Syria: The Next Libya?
By Matthew Vadum
The Obama administration has finally officially acknowledged that the Syrian government has used illegal chemical weapons in its bloody civil war half a year after reports first surfaced, which opens the door to U.S. involvement in the conflict.
After months of heel-dragging, the administration admits Syria crossed the much-vaunted “red line” President Obama laid down for U.S. action in that regime’s two year war against opposition forces. Obama said last summer that if Syria used chemical weapons such an action would be a “game-changer” for the United States. Despite reports that the Assad regime has done precisely that, Obama has been taking his sweet time making an official finding.

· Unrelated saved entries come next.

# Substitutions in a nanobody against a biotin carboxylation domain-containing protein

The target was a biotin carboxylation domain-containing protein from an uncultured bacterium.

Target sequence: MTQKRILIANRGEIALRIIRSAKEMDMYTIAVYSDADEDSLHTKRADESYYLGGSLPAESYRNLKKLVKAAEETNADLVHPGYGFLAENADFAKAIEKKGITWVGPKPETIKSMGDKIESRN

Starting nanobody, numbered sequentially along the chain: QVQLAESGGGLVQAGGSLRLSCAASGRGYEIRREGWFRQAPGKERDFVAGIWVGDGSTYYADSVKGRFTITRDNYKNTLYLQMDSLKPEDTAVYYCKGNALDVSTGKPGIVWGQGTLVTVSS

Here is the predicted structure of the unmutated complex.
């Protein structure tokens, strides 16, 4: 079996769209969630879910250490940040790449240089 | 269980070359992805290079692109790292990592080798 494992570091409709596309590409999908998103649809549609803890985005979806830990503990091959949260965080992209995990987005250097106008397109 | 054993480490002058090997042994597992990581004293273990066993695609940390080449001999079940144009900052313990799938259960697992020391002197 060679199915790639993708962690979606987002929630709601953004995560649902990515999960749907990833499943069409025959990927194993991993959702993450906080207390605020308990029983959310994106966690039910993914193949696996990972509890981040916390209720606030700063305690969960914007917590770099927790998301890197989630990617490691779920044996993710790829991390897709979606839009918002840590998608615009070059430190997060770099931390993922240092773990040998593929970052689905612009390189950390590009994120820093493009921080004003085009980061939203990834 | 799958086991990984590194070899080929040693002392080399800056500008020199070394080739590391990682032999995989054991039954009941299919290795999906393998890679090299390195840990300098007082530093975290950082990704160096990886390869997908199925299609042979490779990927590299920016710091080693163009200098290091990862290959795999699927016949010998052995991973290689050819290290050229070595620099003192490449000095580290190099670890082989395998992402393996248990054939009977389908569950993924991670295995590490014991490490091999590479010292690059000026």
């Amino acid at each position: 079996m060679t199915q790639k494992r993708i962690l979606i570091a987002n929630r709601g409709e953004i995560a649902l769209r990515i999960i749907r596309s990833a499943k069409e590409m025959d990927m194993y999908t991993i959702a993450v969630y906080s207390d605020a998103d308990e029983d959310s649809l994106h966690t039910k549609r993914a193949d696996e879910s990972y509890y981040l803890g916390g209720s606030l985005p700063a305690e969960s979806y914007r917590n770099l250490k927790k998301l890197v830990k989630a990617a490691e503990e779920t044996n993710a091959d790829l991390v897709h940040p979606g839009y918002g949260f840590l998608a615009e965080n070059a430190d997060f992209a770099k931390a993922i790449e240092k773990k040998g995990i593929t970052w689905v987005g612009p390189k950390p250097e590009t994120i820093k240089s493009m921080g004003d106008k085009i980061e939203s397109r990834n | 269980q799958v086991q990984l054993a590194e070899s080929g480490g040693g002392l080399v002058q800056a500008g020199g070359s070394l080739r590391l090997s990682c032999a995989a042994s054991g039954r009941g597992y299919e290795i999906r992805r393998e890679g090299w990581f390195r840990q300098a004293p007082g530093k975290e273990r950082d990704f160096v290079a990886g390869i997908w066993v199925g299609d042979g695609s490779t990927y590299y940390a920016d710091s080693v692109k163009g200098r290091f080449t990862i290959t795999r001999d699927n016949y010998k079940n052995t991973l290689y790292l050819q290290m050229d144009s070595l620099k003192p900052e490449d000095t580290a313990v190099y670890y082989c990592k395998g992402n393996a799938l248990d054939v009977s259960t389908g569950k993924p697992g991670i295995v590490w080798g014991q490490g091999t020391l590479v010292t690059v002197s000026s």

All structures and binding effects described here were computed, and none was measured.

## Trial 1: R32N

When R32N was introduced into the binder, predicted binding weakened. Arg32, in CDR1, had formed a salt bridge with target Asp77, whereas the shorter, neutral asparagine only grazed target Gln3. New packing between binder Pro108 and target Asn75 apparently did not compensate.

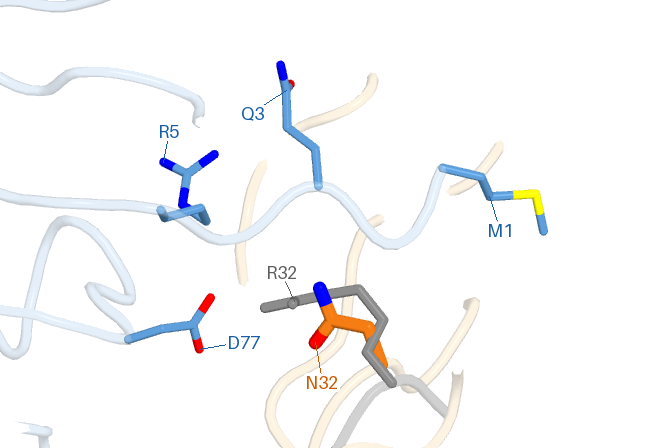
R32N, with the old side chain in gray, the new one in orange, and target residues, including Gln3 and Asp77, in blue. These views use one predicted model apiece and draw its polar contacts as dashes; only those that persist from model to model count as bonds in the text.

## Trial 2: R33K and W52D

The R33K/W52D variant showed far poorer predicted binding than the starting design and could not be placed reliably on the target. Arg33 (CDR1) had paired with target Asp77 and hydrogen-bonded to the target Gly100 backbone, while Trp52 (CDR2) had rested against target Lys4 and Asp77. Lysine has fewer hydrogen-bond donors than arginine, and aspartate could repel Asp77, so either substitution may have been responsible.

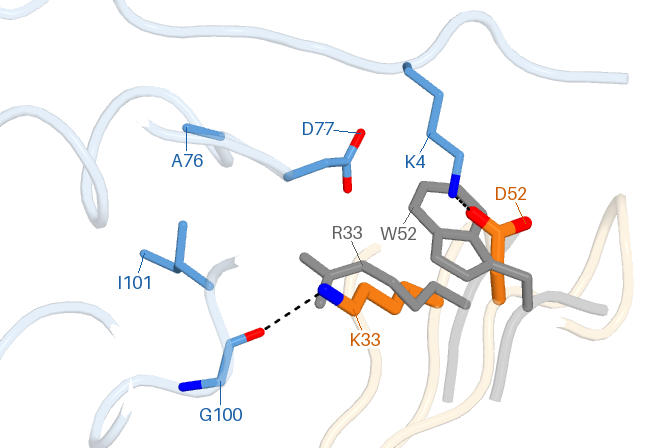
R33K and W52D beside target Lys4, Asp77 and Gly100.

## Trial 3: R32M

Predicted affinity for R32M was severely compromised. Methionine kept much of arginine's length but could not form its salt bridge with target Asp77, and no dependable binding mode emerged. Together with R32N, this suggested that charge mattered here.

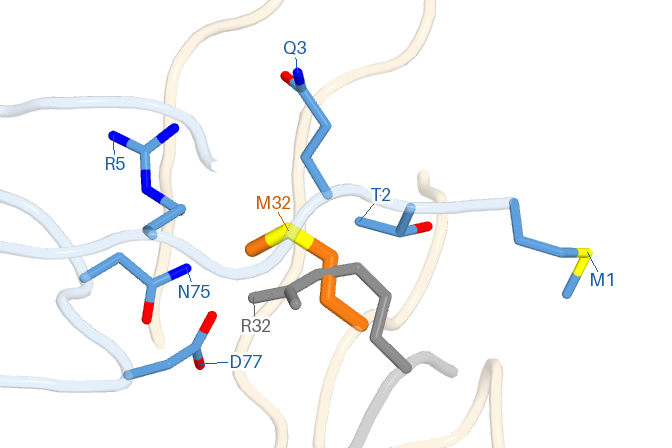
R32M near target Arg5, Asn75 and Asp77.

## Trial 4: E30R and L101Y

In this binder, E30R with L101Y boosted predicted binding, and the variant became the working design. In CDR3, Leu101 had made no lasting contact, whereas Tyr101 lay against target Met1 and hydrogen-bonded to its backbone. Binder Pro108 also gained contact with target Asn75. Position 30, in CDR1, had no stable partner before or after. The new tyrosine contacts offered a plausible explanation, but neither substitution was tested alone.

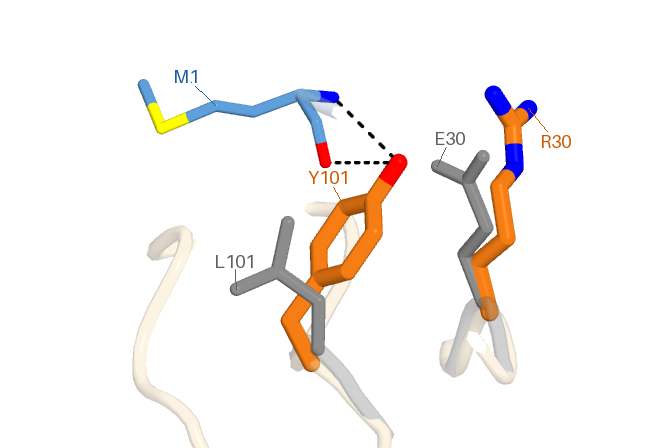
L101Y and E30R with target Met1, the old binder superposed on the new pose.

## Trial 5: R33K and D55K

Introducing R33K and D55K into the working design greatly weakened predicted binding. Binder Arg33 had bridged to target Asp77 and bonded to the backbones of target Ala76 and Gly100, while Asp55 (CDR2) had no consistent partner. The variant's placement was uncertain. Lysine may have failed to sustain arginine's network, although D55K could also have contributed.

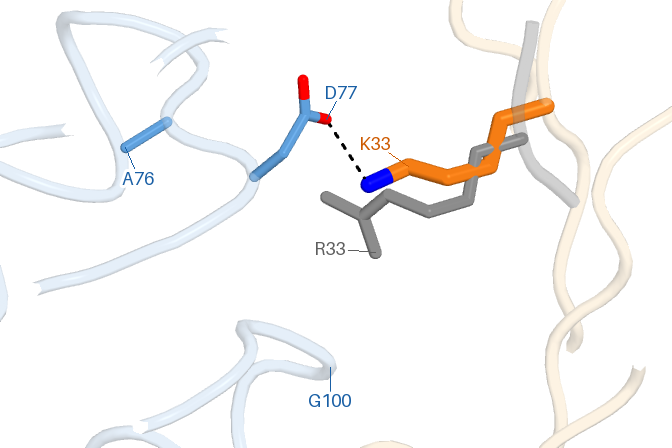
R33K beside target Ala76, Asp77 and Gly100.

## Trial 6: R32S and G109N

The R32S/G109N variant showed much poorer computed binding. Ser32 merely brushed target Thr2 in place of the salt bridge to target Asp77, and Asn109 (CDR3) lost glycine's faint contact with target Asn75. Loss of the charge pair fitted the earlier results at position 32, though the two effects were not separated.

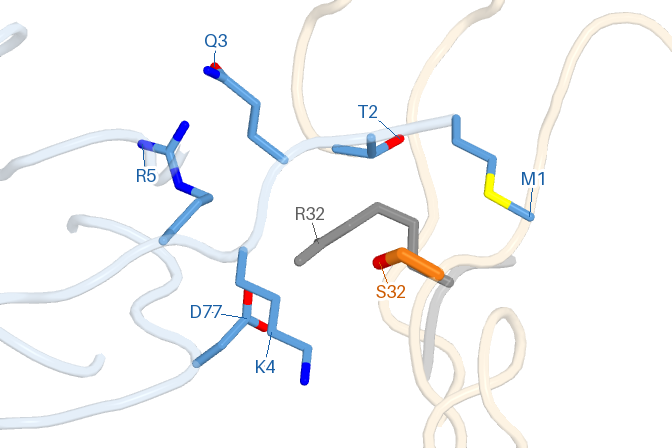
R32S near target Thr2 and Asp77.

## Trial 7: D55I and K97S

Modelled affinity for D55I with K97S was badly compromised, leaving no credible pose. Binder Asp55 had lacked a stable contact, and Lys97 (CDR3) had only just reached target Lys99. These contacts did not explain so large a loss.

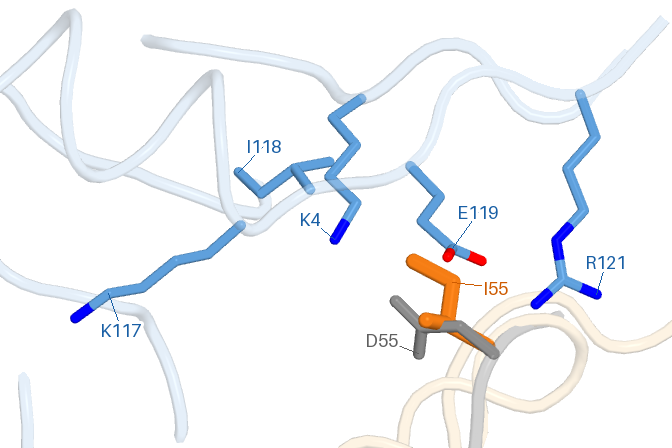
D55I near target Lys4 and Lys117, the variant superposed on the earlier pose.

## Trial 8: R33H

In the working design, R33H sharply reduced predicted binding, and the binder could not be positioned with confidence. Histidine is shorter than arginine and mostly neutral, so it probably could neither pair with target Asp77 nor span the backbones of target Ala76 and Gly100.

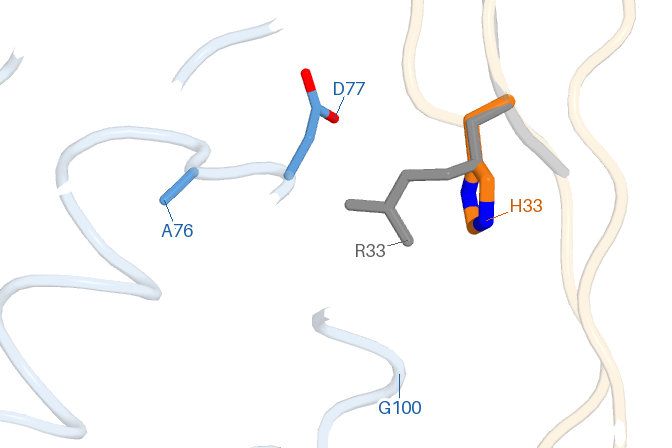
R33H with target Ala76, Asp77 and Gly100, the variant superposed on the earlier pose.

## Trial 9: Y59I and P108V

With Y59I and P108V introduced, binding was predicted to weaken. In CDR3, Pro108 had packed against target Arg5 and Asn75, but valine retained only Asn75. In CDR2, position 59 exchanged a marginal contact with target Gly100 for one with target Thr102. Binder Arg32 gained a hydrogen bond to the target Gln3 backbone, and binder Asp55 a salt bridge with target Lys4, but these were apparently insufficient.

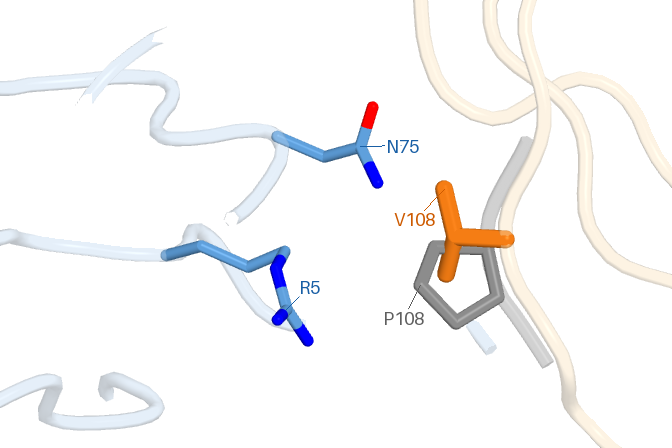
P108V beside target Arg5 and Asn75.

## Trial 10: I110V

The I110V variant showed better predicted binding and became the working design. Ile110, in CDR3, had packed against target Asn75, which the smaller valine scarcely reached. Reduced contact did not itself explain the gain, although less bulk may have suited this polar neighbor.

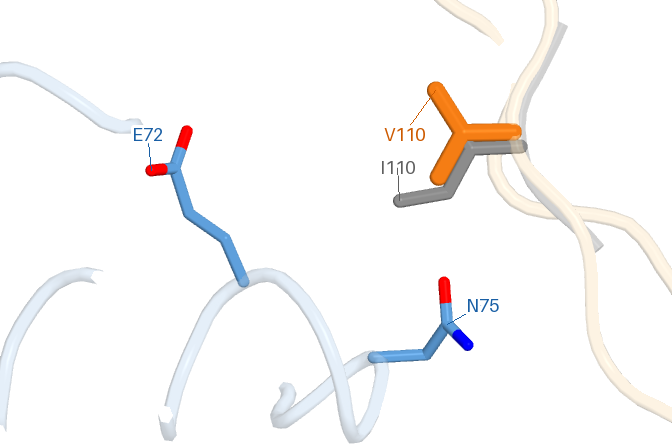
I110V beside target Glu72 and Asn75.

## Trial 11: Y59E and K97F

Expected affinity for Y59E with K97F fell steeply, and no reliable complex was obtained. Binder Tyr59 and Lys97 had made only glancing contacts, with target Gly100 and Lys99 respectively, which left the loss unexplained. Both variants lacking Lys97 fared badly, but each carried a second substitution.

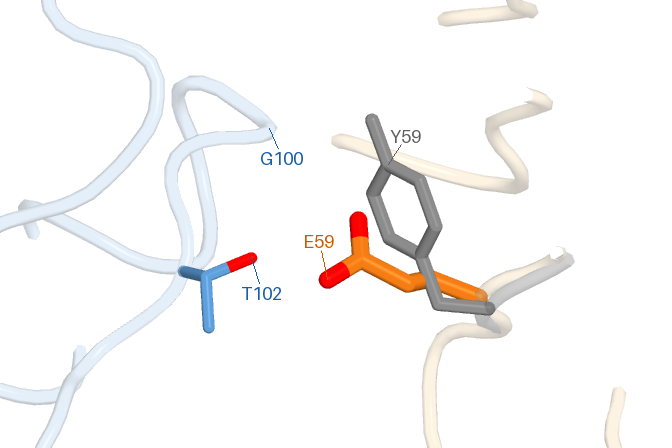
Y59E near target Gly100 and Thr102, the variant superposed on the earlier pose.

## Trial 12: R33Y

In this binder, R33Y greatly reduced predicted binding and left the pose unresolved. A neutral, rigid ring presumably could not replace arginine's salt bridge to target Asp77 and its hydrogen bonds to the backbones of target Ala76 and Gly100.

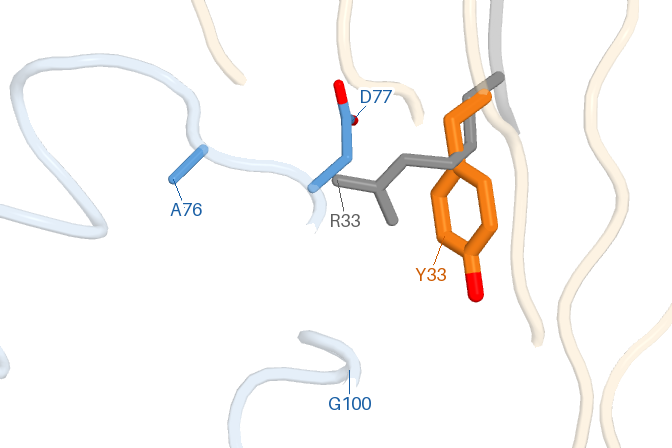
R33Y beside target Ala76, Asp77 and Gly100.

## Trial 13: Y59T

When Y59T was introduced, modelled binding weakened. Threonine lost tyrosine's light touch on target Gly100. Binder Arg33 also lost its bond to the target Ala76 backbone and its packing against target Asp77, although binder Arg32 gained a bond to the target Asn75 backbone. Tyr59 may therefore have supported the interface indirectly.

But yesterday Ben Rhodes, a young White House speechwriter who works as the White House’s deputy national security adviser for strategic communications, said “the president has made his decision.”
Rhodes, for what it’s worth, may be responsible for concocting the official lies about last September’s deadly terrorist attacks in Benghazi, Libya.
Rhodes said U.S. intelligence reports indicate Hezbollah-backed Syria has used sarin and various chemical weapons “on a small scale” against multiple rebel targets on at least four occasions over the past year. The death toll from such attacks could be 150 or higher, he said. The United Nations says 92,000 have died in the civil war so far.